Recycling is no panacea

Sadly, Prof Read says recycling asphalt will also not provide a panacea.

‘There is a view, and I believe it is misguided, that you can just recycle asphalt ad infinitum. We have done research that shows it does get to a certain point where you can no longer recycle the material back into the same use. I don’t know how many times, but you can’t do it an infinite number. We need to do some work in this area to make sure that inadvertently we don’t create a legacy problem for the future.

‘Increasing the amount of recycled material is a good thing. In the UK, it’s about 15-18% and most asphalt plants without any modification could quite happily go to 30%, but around the world we recycle less than 10%.

That’s still 200 million tonnes recycled back into asphalt every year; I read somewhere that it is the most recycled material in the world. We could do more and we will need to do more.’

One way to do more is to re-engineer the properties of bitumen itself.

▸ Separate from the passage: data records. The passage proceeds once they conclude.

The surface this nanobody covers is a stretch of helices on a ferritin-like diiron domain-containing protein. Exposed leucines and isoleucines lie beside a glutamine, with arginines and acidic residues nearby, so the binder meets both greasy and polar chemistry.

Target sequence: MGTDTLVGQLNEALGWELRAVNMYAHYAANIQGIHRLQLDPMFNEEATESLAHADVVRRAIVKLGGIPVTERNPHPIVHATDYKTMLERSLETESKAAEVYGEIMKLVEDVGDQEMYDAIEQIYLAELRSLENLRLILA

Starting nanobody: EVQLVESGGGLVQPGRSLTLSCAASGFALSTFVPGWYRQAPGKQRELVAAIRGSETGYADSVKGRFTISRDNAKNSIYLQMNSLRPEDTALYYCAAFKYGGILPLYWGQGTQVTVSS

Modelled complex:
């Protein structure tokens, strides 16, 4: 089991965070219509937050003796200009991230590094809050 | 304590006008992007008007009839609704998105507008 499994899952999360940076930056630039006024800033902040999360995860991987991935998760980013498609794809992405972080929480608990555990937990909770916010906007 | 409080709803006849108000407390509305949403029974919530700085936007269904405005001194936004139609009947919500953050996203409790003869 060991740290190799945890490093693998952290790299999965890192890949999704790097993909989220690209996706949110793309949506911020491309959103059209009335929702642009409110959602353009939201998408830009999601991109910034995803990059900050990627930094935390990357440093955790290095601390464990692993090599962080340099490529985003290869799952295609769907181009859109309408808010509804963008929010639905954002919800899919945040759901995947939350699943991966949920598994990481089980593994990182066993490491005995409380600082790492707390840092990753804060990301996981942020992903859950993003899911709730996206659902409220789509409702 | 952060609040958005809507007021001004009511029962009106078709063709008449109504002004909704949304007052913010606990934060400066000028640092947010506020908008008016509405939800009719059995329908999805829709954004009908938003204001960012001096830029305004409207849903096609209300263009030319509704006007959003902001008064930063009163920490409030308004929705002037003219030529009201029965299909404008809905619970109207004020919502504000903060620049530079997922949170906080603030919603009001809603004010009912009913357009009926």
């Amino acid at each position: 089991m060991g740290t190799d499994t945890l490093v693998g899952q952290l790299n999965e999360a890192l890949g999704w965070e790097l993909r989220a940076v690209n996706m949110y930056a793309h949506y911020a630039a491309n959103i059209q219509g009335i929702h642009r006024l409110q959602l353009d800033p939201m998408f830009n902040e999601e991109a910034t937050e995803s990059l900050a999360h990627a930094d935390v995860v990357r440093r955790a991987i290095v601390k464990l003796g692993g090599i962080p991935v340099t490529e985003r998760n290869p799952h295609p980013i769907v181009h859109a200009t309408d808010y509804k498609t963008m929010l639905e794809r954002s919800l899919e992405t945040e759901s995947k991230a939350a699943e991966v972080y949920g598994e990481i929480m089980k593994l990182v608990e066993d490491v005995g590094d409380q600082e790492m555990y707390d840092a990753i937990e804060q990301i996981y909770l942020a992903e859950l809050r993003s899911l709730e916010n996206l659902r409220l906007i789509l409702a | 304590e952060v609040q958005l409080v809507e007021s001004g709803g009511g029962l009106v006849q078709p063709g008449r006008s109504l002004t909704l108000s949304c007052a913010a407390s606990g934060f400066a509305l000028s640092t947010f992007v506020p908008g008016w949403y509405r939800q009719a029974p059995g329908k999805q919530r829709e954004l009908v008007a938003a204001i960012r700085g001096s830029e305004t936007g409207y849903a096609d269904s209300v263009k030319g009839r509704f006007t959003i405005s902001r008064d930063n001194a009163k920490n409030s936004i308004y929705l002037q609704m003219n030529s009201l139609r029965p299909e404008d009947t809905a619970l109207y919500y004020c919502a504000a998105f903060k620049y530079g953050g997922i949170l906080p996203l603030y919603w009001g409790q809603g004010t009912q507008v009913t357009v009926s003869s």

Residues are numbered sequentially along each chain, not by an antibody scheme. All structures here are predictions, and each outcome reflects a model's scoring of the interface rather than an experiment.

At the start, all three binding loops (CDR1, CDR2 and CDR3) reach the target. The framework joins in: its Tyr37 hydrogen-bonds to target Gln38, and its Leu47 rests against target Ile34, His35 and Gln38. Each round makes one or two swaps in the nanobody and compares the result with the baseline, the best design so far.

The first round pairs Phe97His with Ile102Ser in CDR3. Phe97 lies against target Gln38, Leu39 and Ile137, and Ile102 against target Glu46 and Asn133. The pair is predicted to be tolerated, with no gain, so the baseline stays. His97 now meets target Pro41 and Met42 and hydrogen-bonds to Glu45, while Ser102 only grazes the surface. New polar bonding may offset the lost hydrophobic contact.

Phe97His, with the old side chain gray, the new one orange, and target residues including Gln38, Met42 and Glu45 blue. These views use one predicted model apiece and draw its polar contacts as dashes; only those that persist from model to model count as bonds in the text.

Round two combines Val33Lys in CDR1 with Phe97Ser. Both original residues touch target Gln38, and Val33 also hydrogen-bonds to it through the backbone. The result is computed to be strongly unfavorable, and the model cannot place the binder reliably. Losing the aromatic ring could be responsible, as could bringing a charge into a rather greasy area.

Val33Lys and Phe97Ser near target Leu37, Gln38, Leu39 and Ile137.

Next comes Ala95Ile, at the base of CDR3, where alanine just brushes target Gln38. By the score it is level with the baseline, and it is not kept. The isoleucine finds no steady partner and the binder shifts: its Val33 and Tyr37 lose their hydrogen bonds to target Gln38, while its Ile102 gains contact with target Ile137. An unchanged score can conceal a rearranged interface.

‘I can start to take apart the bitumen. I can model it and I can look at what parts give which properties, and therefore enhance elements. There are about 13 deficiencies we have identified that you commonly see in bitumen. We are working towards being able to engineer all of those deficiencies out. I would say we probably cracked about eight of the 13.’

‘Asphaltenes are the big heavy compounds which we have known for a long time are connected to aging and adhesion in bitumen. Working with IBM, looking at the structures in asphalt and using supercomputing molecular modelling, we have created models of what an asphaltene looks like. It is made up of parallel plates, interconnected by carbonal chains.

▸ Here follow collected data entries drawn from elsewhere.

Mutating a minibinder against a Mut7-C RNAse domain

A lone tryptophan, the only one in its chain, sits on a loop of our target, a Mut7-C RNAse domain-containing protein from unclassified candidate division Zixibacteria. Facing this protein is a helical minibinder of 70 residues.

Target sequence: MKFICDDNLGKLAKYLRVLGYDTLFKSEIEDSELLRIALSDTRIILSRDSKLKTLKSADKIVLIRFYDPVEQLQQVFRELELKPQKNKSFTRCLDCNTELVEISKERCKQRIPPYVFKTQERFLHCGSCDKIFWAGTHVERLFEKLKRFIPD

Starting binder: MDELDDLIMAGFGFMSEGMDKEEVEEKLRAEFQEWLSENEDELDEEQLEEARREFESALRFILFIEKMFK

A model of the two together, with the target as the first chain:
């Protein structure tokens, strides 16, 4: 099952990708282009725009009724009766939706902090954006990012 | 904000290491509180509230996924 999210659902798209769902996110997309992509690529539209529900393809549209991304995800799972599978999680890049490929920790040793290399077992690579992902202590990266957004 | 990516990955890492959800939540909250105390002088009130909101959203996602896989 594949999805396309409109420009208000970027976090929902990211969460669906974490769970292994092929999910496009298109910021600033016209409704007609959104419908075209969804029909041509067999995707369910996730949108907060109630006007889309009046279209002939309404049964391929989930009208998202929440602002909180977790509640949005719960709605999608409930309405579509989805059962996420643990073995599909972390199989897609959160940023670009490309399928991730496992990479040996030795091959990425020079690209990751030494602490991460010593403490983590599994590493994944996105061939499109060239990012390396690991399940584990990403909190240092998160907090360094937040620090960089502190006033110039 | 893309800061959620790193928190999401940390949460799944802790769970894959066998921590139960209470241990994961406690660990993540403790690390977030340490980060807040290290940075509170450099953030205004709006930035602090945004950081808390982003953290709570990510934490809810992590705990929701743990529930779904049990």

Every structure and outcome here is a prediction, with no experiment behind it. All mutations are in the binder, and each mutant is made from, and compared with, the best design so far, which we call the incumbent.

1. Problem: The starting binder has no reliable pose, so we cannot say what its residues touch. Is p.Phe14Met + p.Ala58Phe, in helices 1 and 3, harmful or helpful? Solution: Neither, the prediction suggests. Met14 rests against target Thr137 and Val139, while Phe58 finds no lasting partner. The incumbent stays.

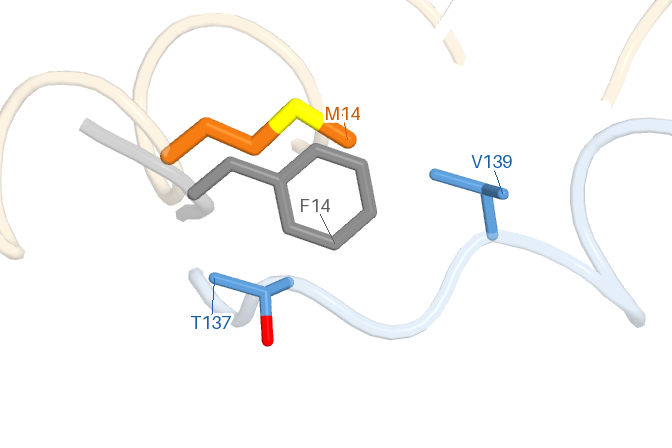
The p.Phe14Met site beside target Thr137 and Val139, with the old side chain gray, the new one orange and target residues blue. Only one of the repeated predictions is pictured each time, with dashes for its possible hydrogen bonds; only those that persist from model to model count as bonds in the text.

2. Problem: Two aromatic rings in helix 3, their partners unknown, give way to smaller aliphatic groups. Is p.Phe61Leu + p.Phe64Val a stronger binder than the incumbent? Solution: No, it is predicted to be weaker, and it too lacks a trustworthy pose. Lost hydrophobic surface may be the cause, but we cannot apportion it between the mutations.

‘When you have lots of entanglements of all these carbonal chains the plates can no longer slide over one another, and if they can’t slide you end up with a very brittle bitumen. If you can control the amount of chains and their entanglement you can control the amount the plates can slide over one another, and hence increase or decrease the ductile nature of the bitumen. This is what we are doing at a molecular level.’

Finally, we had to ask, what is the perfect road?

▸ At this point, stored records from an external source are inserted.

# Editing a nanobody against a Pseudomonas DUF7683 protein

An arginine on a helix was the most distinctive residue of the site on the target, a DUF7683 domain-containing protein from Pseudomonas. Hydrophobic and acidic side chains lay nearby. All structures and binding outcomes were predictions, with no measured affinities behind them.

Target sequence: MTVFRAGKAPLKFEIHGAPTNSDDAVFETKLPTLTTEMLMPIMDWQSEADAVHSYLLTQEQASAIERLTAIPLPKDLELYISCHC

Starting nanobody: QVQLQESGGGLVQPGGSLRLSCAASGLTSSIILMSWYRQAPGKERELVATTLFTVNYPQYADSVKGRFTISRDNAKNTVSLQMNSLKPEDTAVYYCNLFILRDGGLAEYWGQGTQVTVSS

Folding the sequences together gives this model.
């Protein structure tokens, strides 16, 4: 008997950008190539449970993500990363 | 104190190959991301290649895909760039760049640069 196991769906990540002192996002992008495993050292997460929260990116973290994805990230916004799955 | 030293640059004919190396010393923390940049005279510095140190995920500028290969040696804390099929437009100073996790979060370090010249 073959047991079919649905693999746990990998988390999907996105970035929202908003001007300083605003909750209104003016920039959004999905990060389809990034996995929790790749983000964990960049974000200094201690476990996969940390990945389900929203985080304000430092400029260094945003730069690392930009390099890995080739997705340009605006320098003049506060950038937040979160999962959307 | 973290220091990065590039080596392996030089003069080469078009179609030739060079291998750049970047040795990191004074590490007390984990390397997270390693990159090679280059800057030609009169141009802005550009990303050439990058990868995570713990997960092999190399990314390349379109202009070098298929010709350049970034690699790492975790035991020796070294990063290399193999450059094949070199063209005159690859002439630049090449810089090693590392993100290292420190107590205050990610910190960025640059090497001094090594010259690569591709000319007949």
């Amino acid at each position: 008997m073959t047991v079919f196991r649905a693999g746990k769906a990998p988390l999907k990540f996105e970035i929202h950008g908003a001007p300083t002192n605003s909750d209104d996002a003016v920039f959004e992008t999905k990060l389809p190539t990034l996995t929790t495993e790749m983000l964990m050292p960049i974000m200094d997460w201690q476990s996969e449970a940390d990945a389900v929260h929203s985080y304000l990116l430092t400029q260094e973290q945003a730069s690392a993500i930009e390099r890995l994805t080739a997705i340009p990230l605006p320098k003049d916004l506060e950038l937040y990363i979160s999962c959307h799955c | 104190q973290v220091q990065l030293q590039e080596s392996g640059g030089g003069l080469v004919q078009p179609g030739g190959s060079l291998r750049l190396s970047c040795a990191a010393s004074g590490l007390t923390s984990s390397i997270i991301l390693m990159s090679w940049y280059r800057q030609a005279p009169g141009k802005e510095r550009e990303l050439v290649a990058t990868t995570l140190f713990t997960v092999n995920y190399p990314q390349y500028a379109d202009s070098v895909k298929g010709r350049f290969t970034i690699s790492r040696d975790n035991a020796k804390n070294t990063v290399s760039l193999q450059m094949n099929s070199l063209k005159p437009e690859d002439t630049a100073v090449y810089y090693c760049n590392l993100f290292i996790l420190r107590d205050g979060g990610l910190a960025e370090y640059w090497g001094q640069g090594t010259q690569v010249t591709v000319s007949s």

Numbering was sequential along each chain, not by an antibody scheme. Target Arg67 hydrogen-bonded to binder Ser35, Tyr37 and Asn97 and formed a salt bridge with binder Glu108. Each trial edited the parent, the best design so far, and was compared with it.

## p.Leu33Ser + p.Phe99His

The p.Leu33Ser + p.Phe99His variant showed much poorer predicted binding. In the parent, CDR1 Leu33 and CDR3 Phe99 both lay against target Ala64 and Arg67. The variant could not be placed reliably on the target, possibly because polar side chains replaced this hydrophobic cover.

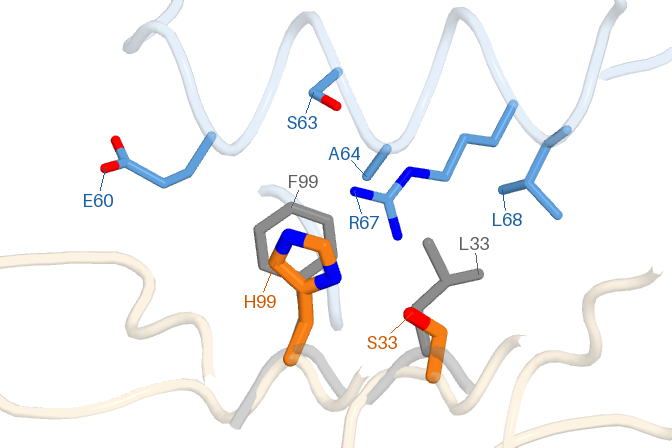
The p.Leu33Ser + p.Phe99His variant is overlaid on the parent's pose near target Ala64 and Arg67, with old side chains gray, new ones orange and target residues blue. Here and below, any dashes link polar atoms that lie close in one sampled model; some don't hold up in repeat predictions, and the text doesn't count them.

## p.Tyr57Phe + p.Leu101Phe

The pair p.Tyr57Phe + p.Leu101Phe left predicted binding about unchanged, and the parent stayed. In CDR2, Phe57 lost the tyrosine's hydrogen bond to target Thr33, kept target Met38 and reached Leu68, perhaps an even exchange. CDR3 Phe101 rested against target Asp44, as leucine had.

‘For me the ideal road structure would be a thick, structural layer at the bottom to make it a perpetual pavement. This would use high levels of recycled product and a hard modified binder. On top of that I would have a double layer of porous asphalt, a base course and a wearing course. I would make the road essentially a sustainable urban drainage system, a huge reservoir that can absorb water and then attenuate the flow out to the drains. Being porous asphalt it would be very quiet to drive on, it would reduce glare, with no spray. You would plane it out every 10 years and replace it.

‘I would also identify all of the sources of high PSV stones and only use them in the surface course, making the roads safer, so we get very good micro and macro texture in both dry and wet skid resistance.’

After all these years, we need to ask the question more than ever – what is a road? Shell is starting to answer that question in new and incredible ways. For now we can say the answer is, it’s changing. Our roads are changing.